As a perimenopausal woman myself, I know that one simply does not fully comprehend just how big a change it is until you are going through it yourself. DP certainly does not but he is a man after all. However his sister has gone through menopause so she has experienced it.

I realise that it is not my place to say too much of my own personal opinion and DP’s sister is frankly a nightmare to deal with at the best of times so mostly I keep quiet. But I have made it clear to DP that whilst I am supportive of his niece on a human level, I will not collude in the delusion that she will ever be anything other than biologically female.

what worries me the most is the hormones. We know how they change the body and I cannot fathom how DPs sister isn’t more concerned about what will happen to her biologically female child when the time comes for a woman to go through the biggest hormonal change since puberty.

any advice welcome. TIA

A neutral and supportive conversation with your DP's sister would be to ask if she's found the reddit "r/ftm", especially the many posts there about the effects of testosterone - you yourself should have a good read, if you haven't already. Then you can express that you are concerned for her (your SiL) as you know she's got to be prepared to see her beloved (presumably!) daughter change (get acne, put on weight, grow a beard and learn how to manage an atrophied vagina and an enlarged clitoris). And you can see that this may well be very hard for her. And make sure you drop into your message/conversation that you've learnt which of the effects are not reversible (find out, if you haven't already). If DP's sister hasn't yet done her research, it'll be one hell of an eye-opener. It's up to her to talk to her daughter about whether they're fully informed about the reality. Reddit "r/ftm" is first-hand experiences, not a medical website couching everything in neutral language. The posters thereon are talking about their struggles. DP should be sat down to read it too. The family ought to know the intimate bodily details of how hard this is going to be. No-one can turn on you or badmouth you for suggesting consulting an F-to-M resource!
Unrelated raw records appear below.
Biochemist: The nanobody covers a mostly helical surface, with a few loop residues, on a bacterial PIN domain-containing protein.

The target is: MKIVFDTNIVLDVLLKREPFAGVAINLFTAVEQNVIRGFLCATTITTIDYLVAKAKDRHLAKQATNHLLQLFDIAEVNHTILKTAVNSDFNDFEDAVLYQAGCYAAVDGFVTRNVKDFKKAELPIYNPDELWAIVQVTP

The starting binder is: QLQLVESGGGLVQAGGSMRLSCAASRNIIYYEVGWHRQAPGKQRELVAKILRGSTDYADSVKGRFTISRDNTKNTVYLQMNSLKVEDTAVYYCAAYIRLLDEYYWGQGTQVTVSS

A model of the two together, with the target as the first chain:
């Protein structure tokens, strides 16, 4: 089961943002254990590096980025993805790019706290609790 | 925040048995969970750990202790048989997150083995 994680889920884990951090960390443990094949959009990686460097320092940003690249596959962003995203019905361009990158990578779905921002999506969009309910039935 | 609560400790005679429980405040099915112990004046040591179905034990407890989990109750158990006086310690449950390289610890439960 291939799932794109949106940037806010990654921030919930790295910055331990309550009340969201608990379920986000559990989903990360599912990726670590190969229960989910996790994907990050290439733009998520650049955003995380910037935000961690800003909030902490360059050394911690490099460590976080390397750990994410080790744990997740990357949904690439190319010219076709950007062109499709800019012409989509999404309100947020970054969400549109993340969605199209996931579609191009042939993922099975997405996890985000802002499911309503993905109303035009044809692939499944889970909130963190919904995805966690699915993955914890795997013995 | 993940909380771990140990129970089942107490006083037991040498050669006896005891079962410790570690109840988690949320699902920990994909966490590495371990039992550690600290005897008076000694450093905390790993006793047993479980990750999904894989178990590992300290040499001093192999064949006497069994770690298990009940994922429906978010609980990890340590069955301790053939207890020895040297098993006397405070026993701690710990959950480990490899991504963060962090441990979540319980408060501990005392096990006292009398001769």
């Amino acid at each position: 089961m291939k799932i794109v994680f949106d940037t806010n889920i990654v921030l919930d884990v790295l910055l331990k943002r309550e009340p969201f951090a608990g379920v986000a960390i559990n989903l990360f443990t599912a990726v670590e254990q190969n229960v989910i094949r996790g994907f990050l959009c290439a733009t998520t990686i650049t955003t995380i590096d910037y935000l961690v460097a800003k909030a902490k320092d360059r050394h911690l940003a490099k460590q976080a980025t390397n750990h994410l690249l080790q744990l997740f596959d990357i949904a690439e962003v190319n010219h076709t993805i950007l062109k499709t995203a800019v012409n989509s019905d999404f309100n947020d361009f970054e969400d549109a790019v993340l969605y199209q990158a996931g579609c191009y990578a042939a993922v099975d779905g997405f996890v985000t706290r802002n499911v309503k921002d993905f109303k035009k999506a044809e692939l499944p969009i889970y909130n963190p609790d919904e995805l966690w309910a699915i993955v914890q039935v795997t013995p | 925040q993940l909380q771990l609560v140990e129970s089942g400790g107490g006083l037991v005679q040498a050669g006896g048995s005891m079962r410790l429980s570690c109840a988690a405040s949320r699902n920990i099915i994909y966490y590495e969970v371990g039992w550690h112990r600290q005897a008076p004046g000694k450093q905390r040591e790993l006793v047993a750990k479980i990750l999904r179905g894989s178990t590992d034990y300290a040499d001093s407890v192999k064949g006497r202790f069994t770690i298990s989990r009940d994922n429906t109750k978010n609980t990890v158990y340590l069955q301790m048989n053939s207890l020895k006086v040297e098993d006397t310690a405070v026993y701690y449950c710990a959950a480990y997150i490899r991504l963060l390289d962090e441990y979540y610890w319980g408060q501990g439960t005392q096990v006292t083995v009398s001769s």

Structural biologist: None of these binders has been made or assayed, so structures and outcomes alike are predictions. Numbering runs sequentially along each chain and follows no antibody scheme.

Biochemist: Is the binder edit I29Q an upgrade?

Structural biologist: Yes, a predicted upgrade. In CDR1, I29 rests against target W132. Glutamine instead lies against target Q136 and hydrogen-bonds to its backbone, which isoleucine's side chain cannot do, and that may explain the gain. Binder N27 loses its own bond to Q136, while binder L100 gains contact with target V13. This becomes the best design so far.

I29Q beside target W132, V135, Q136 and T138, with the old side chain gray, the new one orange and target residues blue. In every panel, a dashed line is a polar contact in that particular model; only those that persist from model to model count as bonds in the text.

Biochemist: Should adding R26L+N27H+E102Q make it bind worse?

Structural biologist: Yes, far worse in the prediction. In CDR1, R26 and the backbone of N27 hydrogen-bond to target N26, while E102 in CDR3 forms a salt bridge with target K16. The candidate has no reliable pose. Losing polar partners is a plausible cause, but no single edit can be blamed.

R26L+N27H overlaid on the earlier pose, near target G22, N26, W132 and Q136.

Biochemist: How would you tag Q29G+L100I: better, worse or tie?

busybusybusy2015 · 03/11/2025 19:52

busybusybusy2015 · 03/11/2025 17:32

A neutral and supportive conversation with your DP's sister would be to ask if she's found the reddit "r/ftm", especially the many posts there about the effects of testosterone - you yourself should have a good read, if you haven't already. Then you can express that you are concerned for her (your SiL) as you know she's got to be prepared to see her beloved (presumably!) daughter change (get acne, put on weight, grow a beard and learn how to manage an atrophied vagina and an enlarged clitoris). And you can see that this may well be very hard for her. And make sure you drop into your message/conversation that you've learnt which of the effects are not reversible (find out, if you haven't already). If DP's sister hasn't yet done her research, it'll be one hell of an eye-opener. It's up to her to talk to her daughter about whether they're fully informed about the reality. Reddit "r/ftm" is first-hand experiences, not a medical website couching everything in neutral language. The posters thereon are talking about their struggles. DP should be sat down to read it too. The family ought to know the intimate bodily details of how hard this is going to be. No-one can turn on you or badmouth you for suggesting consulting an F-to-M resource!

Should have said, if you're not familiar with reddit, once you're into r/ftm, type "testosterone" into the search bar.